One of the reasons healthcare is such a hairball to understand -- much less reform -- is that so few of the actual workings of the system are remotely transparent. Much hospital pricing, for instance, is so deeply shrouded in layers of individually negotiated discounts, almost none of which are publicly disclosed, that many doctors and even administrators often don't know what a given medical procedure costs.
So it's always welcome to stumble across clear explanations for some of those opaque mechanisms, which is exactly what Joe Paduda over at Managed Care Matters has produced with a few recent posts on the subject of hospital charge-to-cost ratios and discounting. Simply put, hospitals have a tremendous degree of freedom in setting list prices for their services. As we've seen in the case of Carilion Health Systems, a Virginia nonprofit hospital network, it's entirely possible for a hospital to "charge" four to ten times what its closest competitors do for the same procedures. This counterintuitive strategy is only possible because big health insurers never really pay list price -- they negotiate the best discounts they can, often under the implicit threat of dropping a hospital system from their provider network. (Of course, the uninsured do pay list price in a perverse sort of double whammy.)

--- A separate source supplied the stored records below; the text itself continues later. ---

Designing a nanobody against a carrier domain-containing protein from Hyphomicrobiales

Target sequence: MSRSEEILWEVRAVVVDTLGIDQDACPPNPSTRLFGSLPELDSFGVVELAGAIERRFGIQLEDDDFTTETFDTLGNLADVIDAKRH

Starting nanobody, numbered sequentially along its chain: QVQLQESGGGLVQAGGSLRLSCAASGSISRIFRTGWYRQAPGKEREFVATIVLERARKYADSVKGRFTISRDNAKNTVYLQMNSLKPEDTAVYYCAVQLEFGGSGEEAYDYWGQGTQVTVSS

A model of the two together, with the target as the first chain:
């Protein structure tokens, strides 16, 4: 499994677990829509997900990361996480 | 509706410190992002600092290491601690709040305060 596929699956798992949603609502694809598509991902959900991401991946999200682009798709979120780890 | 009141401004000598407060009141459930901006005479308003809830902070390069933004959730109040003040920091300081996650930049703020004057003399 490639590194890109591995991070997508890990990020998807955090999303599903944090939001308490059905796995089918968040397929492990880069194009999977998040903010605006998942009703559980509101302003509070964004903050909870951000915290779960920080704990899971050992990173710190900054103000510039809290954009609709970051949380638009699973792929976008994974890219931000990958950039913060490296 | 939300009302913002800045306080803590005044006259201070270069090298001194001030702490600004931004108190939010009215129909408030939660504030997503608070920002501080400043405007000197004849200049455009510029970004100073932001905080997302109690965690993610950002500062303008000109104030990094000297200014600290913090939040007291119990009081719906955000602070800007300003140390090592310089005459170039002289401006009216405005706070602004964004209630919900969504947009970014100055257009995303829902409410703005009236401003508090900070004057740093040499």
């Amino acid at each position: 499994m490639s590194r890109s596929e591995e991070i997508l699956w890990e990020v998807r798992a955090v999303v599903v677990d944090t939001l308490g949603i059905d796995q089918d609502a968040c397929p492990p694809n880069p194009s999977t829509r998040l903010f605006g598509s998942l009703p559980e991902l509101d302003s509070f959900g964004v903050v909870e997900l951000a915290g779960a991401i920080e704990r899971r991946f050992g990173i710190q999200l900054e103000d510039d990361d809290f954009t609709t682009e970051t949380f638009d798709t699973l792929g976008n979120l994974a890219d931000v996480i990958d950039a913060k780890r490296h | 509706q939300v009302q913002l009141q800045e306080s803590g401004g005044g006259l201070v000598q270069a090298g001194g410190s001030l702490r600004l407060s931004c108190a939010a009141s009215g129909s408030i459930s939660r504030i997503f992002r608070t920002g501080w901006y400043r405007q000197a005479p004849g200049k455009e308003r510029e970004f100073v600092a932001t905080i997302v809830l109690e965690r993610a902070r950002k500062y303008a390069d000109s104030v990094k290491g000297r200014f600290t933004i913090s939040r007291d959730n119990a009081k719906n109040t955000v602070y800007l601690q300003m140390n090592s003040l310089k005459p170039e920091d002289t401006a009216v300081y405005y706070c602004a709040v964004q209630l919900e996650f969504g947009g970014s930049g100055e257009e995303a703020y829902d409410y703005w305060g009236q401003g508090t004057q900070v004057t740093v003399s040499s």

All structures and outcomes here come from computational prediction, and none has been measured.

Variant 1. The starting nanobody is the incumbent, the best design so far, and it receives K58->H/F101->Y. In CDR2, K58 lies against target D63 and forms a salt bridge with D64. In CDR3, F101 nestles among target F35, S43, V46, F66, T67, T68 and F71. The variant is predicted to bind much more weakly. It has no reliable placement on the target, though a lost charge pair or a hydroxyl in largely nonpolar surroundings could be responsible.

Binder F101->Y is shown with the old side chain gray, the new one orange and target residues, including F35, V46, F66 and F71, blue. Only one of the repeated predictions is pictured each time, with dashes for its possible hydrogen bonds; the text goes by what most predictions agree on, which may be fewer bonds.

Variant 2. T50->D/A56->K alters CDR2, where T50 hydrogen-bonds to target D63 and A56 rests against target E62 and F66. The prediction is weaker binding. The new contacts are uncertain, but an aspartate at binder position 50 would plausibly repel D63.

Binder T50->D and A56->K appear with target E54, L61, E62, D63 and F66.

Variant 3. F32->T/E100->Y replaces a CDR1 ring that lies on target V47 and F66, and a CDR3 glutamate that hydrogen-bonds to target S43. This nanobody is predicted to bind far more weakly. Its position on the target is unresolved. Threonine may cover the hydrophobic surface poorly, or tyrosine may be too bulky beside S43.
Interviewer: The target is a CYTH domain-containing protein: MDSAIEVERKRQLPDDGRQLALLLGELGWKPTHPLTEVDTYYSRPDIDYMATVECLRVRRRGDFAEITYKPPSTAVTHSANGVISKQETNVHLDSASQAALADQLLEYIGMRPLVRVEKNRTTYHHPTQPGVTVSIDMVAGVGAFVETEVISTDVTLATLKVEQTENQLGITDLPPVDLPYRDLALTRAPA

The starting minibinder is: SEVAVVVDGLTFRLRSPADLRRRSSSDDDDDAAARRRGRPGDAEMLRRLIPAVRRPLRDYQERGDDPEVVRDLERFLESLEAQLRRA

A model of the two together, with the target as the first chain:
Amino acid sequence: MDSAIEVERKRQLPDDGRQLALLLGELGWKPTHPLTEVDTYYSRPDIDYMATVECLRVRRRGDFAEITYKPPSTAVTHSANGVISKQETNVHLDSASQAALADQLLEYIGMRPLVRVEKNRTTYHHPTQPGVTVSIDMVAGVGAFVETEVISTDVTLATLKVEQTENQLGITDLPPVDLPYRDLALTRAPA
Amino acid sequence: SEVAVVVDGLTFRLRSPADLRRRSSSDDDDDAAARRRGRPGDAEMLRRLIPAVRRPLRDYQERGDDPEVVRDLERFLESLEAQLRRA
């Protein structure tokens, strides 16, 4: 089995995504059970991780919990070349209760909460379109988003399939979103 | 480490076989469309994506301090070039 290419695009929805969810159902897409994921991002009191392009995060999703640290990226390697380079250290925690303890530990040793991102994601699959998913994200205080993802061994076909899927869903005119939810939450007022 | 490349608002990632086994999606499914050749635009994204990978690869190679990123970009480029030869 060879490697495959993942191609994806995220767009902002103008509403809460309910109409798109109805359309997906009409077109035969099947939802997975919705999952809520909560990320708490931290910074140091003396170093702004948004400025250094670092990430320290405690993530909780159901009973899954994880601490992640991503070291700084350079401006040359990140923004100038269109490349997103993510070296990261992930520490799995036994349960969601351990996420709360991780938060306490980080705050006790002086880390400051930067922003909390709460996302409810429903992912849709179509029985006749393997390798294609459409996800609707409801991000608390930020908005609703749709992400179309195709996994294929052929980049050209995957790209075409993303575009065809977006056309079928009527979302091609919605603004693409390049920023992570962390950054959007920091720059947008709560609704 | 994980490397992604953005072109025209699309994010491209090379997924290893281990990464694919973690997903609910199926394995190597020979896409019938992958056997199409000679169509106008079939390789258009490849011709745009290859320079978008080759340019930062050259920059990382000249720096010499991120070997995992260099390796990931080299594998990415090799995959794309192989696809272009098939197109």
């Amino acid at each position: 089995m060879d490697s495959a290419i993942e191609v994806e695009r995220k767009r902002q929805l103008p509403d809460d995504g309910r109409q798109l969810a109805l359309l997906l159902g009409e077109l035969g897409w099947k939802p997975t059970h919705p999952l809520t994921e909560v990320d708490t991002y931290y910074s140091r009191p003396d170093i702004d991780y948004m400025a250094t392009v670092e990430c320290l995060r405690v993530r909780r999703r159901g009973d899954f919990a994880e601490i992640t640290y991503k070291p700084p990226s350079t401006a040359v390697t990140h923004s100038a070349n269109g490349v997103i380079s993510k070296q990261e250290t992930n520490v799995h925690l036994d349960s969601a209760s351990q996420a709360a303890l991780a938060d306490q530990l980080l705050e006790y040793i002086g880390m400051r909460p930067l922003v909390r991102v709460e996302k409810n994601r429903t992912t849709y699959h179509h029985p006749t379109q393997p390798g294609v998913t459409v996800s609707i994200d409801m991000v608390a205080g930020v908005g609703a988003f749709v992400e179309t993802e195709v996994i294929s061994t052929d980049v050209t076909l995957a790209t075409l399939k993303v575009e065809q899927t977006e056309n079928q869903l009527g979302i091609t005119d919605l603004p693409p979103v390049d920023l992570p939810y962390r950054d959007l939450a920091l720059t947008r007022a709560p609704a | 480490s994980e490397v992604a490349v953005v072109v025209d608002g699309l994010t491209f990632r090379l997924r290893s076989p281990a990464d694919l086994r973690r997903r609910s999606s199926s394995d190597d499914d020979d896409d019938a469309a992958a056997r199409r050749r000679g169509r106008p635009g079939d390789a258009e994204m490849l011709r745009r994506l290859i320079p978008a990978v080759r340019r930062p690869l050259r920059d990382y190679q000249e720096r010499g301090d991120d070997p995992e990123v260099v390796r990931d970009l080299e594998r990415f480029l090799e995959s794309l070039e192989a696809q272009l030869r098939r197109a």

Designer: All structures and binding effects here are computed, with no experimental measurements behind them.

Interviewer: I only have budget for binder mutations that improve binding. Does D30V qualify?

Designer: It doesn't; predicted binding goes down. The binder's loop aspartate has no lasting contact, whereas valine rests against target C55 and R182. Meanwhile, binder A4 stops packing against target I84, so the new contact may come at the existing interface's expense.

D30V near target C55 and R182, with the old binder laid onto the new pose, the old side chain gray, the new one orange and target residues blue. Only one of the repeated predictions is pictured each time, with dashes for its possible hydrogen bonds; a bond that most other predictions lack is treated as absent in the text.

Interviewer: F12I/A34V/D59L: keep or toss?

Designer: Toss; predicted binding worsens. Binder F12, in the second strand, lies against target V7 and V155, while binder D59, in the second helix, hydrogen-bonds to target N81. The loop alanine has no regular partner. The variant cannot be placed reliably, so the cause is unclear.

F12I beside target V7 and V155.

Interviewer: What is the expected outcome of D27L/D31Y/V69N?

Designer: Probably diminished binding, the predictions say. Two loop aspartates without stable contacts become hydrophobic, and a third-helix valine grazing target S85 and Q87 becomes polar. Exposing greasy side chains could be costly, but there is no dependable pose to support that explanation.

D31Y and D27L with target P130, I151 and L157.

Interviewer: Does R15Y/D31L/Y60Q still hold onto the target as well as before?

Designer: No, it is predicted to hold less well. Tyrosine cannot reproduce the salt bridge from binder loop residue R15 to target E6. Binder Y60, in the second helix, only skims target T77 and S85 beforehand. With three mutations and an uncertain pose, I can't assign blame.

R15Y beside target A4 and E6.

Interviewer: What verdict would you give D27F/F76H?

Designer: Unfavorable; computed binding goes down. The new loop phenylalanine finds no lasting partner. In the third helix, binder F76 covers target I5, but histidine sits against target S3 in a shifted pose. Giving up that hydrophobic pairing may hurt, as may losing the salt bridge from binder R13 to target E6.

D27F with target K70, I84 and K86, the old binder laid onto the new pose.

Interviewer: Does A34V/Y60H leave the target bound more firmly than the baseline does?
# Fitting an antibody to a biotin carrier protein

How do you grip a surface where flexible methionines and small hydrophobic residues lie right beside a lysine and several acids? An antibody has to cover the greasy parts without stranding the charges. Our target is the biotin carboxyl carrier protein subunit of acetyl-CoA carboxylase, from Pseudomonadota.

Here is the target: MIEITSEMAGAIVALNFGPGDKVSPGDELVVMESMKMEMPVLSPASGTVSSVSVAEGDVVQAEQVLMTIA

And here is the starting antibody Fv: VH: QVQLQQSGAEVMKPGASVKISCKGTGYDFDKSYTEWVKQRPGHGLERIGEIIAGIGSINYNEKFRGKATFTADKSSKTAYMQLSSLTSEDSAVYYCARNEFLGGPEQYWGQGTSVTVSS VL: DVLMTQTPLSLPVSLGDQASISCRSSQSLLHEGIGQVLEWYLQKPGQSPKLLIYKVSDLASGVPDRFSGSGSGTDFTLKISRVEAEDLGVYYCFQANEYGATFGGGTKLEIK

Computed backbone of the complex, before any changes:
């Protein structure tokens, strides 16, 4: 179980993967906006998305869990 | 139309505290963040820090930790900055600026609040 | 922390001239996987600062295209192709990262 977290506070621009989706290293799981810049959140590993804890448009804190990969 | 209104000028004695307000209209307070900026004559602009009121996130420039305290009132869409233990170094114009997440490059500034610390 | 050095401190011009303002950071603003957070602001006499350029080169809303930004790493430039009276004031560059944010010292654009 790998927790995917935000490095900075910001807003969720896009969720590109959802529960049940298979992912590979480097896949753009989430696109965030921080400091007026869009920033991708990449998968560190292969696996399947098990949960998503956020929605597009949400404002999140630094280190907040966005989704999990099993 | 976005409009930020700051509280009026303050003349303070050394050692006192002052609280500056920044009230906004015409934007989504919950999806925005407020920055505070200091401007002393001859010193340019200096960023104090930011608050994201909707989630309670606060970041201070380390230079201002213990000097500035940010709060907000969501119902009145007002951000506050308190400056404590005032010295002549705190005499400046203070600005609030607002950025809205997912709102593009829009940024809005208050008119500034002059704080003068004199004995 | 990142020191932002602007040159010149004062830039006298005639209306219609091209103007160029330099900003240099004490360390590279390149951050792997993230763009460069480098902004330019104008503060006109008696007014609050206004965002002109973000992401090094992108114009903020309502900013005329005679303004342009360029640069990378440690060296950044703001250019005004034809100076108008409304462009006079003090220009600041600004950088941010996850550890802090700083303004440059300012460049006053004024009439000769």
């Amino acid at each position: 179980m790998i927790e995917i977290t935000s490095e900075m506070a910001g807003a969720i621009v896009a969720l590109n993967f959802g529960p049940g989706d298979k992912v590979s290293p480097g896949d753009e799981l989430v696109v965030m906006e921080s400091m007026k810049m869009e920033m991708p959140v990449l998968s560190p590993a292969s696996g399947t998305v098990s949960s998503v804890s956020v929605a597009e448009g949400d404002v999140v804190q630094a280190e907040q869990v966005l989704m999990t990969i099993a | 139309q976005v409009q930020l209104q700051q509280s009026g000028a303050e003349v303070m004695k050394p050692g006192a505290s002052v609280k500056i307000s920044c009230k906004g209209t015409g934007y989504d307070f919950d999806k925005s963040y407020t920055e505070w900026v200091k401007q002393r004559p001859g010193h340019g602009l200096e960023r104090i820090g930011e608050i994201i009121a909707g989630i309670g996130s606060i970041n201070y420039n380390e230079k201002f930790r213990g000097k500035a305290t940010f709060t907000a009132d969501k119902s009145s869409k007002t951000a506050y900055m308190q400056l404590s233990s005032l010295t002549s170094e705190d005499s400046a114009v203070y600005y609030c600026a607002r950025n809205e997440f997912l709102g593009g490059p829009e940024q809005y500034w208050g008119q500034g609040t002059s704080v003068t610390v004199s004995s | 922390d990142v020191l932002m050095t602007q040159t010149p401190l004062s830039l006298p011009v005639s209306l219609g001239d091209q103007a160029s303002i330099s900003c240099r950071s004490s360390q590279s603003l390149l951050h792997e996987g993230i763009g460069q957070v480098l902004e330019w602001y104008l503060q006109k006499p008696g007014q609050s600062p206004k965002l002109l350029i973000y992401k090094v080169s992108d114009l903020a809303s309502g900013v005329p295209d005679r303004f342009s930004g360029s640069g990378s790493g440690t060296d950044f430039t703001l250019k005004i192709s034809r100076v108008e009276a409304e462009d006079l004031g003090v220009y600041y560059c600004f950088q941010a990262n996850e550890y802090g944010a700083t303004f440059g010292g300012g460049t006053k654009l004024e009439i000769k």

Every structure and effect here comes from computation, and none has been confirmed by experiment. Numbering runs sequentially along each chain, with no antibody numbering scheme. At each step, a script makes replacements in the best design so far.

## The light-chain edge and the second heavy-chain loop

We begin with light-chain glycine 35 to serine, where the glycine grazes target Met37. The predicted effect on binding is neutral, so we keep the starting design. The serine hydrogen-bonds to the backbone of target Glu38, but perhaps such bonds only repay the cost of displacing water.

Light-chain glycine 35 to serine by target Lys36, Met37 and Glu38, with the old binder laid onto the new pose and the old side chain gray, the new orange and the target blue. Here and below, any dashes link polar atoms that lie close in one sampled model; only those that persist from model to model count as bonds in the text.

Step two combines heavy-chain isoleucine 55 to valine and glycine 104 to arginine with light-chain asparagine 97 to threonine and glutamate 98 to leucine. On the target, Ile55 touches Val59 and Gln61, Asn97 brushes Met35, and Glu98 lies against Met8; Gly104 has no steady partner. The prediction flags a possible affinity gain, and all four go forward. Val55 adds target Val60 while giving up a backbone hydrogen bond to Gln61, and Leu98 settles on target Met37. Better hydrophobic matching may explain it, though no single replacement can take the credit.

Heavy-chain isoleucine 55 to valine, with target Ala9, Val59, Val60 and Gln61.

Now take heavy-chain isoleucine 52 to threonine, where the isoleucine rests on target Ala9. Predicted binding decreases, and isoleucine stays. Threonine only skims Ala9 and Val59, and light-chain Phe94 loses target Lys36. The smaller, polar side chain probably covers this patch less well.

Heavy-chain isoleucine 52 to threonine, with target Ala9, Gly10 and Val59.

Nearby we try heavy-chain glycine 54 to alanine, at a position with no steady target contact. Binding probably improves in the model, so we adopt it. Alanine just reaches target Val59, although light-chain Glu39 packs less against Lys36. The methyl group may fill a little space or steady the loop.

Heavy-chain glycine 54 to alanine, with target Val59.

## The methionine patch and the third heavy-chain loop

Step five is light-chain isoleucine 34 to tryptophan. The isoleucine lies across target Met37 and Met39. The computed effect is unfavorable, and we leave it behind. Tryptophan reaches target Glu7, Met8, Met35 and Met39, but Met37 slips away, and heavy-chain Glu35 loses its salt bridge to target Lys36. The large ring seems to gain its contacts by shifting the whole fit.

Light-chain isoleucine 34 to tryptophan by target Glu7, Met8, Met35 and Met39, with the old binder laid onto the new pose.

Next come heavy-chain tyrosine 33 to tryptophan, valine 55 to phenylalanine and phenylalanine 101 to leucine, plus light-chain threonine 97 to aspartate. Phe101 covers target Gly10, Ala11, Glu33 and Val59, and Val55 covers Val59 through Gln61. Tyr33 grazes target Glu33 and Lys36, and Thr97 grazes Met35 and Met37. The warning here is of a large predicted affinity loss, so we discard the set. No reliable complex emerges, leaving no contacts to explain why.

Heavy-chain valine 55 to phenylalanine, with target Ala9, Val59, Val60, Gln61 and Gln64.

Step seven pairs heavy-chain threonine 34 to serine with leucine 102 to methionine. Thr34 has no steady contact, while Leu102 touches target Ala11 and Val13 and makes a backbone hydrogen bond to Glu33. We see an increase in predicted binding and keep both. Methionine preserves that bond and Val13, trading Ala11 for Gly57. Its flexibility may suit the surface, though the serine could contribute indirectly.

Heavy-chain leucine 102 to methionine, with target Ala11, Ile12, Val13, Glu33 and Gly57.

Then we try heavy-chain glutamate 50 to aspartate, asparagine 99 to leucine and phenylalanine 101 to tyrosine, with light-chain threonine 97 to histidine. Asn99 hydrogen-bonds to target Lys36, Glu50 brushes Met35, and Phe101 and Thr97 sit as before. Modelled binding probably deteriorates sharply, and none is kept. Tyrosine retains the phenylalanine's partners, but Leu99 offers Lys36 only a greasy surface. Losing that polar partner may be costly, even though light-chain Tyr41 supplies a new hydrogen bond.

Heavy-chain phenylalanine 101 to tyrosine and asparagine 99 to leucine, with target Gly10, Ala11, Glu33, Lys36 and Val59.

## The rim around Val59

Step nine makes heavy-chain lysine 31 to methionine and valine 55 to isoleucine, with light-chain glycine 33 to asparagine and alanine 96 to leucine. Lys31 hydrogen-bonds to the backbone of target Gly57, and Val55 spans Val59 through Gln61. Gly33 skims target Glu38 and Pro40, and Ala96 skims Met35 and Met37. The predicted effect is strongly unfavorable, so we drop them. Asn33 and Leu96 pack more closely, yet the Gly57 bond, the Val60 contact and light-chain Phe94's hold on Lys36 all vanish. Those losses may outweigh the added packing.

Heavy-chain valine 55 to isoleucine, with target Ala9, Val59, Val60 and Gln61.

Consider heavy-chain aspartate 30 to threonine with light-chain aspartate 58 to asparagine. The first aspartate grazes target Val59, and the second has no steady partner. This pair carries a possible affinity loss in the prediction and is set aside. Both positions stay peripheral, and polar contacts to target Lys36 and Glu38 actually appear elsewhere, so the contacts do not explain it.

Joe ended up taking a closer look at Tenet Healthcare, one of the nation's largest for-profit hospital chains, which at least until recently had apparently established some of the highest list prices anywhere in the country. (The charge-to-cost ratio is the percentage difference between list price and what it actually costs the hospital to provide a given service.) According to 2004 data, one Tenet hospital had a charge-to-cost ratio of 1,092 percent!
One consequence of this strategy is that large insurers themselves may not pay all that much attention to costs so long as they've arranged a decent discount for themselves, largely because they've long been able to pass costs along in the form of higher premiums. Which, of course, fuels the insane levels of medical-cost inflation that are largely responsible for many of the healthcare system's problems here in the U.S. (Joe points out in a followup post that this has been a problem for Medicare in the past as well, although more recent changes in Medicare reimbursement have made it harder to game the system this way. He also notes that Tenet argues that it's mended its ways as well.)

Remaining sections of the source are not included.